Several flat to about half a dollar lower points were scattered among gains that ranged from a couple of pennies to about 75 cents. Locations in Louisiana tended to record most of the larger upticks, although Columbia Gas in Appalachia joined Texas Eastern-West Louisiana as the day’s biggest gainers.

Although moderate to cool temperatures dominate much of the U.S. weather picture, the market was not devoid of weather support. A cold front will advance into northwest quadrant of the nation Friday, and New England will see lows near freezing, according to The Weather Channel. It also predicted a frosty Friday morning in parts of the South, with a cold front due to start moving into the region from the southern Plains Saturday.

But a Midcontinent producer said he continues to be amazed that the market remained in firming mode for the most part Thursday when most influences seemed weak to him. “Is anybody listening?” he asked. Some producers are having trouble placing gas on a day-to-day basis, but somehow most points have been climbing from Tuesday onward, he said.

The producer said many traders are talking about how much disconnect there is between futures and cash (Henry Hub in the mid $9.60s Thursday was about $1.70 below the daily Nymex settlement). “People that trade at Nymex are just completely different animals from those of us in the physical market,” he said.

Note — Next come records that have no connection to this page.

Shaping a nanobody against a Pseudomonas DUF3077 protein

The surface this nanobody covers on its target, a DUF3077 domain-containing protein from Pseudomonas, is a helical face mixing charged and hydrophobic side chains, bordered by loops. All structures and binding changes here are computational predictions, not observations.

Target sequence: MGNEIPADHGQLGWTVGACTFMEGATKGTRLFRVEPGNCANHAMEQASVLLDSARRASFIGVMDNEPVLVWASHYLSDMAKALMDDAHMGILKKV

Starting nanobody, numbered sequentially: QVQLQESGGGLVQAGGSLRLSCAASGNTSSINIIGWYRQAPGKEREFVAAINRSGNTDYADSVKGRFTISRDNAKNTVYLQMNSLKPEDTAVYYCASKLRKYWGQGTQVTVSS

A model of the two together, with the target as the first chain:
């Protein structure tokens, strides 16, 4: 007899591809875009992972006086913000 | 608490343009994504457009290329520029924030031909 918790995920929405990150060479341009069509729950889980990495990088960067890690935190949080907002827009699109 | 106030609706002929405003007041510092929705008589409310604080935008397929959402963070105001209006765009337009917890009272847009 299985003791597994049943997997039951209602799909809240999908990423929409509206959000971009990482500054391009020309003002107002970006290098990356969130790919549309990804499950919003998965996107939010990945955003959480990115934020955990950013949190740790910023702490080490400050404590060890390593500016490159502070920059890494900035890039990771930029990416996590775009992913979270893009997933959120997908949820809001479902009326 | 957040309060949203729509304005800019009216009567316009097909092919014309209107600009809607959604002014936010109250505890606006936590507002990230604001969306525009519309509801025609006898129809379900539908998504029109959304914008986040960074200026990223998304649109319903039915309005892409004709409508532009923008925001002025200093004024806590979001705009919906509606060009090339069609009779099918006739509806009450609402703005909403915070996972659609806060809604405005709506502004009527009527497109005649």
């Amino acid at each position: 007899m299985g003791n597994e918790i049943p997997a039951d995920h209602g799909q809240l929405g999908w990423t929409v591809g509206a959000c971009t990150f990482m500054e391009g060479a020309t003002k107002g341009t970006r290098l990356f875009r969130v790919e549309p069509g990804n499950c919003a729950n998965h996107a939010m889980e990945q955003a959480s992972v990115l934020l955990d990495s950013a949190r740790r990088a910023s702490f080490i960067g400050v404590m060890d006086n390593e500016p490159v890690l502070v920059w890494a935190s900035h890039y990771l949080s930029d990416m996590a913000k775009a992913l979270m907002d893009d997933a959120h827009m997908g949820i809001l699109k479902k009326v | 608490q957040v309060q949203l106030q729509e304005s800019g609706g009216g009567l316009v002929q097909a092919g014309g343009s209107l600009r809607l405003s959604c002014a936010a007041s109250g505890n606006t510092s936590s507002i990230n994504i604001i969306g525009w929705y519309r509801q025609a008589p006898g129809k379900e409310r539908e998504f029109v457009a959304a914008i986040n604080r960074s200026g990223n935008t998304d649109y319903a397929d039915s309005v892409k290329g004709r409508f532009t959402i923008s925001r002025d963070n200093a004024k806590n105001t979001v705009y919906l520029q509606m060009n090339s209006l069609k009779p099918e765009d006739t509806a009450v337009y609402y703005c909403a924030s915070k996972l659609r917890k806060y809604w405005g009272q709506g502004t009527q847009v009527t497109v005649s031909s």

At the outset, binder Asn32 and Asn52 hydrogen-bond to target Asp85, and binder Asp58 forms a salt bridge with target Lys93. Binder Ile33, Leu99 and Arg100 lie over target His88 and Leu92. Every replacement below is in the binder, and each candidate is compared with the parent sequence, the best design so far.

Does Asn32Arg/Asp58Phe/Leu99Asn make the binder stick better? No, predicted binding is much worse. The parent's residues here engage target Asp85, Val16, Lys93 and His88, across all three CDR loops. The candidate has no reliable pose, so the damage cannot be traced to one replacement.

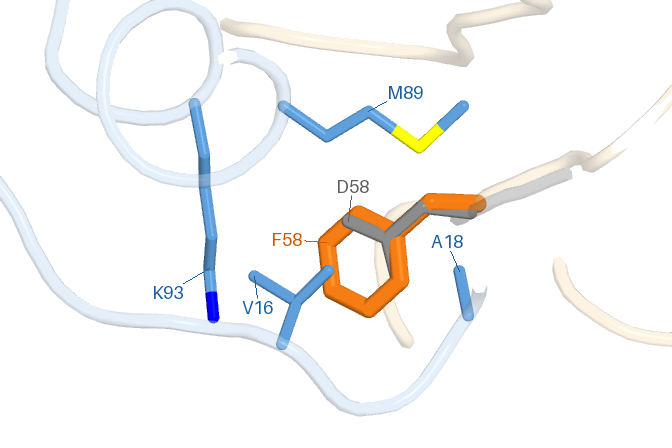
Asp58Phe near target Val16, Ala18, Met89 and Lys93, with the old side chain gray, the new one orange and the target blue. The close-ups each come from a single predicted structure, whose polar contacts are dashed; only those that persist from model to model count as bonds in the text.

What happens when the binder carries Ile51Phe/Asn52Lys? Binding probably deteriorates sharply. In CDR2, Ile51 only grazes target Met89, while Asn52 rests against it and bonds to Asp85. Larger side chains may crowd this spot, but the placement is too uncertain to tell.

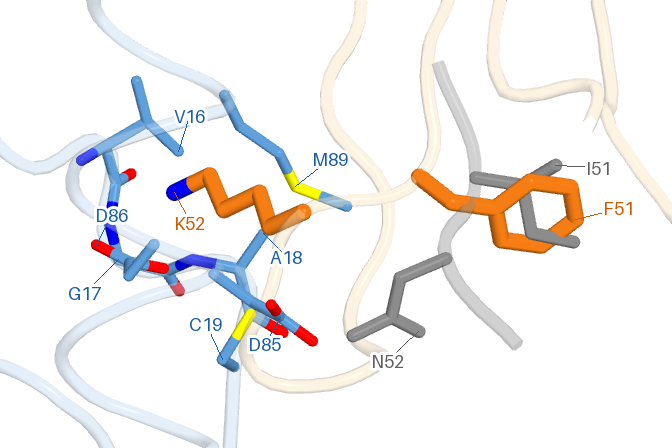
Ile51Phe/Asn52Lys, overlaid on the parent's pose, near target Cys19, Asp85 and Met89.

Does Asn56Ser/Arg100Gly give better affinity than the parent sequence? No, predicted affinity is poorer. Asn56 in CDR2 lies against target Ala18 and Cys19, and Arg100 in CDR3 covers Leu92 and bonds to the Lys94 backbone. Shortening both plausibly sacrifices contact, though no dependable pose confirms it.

However, he expects the screen’s drop of nearly 30 cents Thursday to lead to declining cash numbers Friday.

The Energy Information Administration provided another bearish sign by reporting that storage inventories of 3,229 Bcf topped year-ago levels thanks to a build of 61 Bcf for the week ending Nov. 4. The volume exceeded consensus pre-report expectations, but its bearish nature was tempered somewhat because it included a reclassification of 10 Bcf from base gas to working gas. Nevertheless, Nymex traders still took the December futures contract 28.9 cents lower on the day.

A Dominion OFO related to a combination of excess receipts and little storage injection capability (see Transportation Notes) was just the latest pipeline indicator of storage rapidly fading as a potential destination for placing gas.

A Midwest marketer said storage facilities in Michigan are so full “that we can’t put in any more.” Consumers Energy is cutting external nominations 10% across the board while saying its storage inventories are “bursting at the seams,” she added. Midwest temperatures are fairly moderate for this time of year and should be as much as 12-15 degrees above normal around Thanksgiving, she added.

Prices have become somewhat affordable again recently, “but we don’t have any demand, which makes you wonder” why prices have mostly been rising in the last three days, the marketer continued. Regarding an extra-slow pace of recovery from Gulf of Mexico (GOM) shut-ins in the last two days, she was a mite suspicious that producers might not be so eager to pursue restoration efforts in order to prop up prices.

The effort to restore shut-in Gulf of Mexico (GOM) production is coming close to stalling. Based on reports from 66 companies, Minerals Management Service counted 4,015.50 MMcf/d in remaining outages Thursday — down a mere 17.02 MMcf/d from the day before. Cumulative shut-in volumes since Aug. 26 rose to 426.426 Bcf, equivalent to 11.683% of annual GOM output of about 3.65 Tcf, the federal agency said.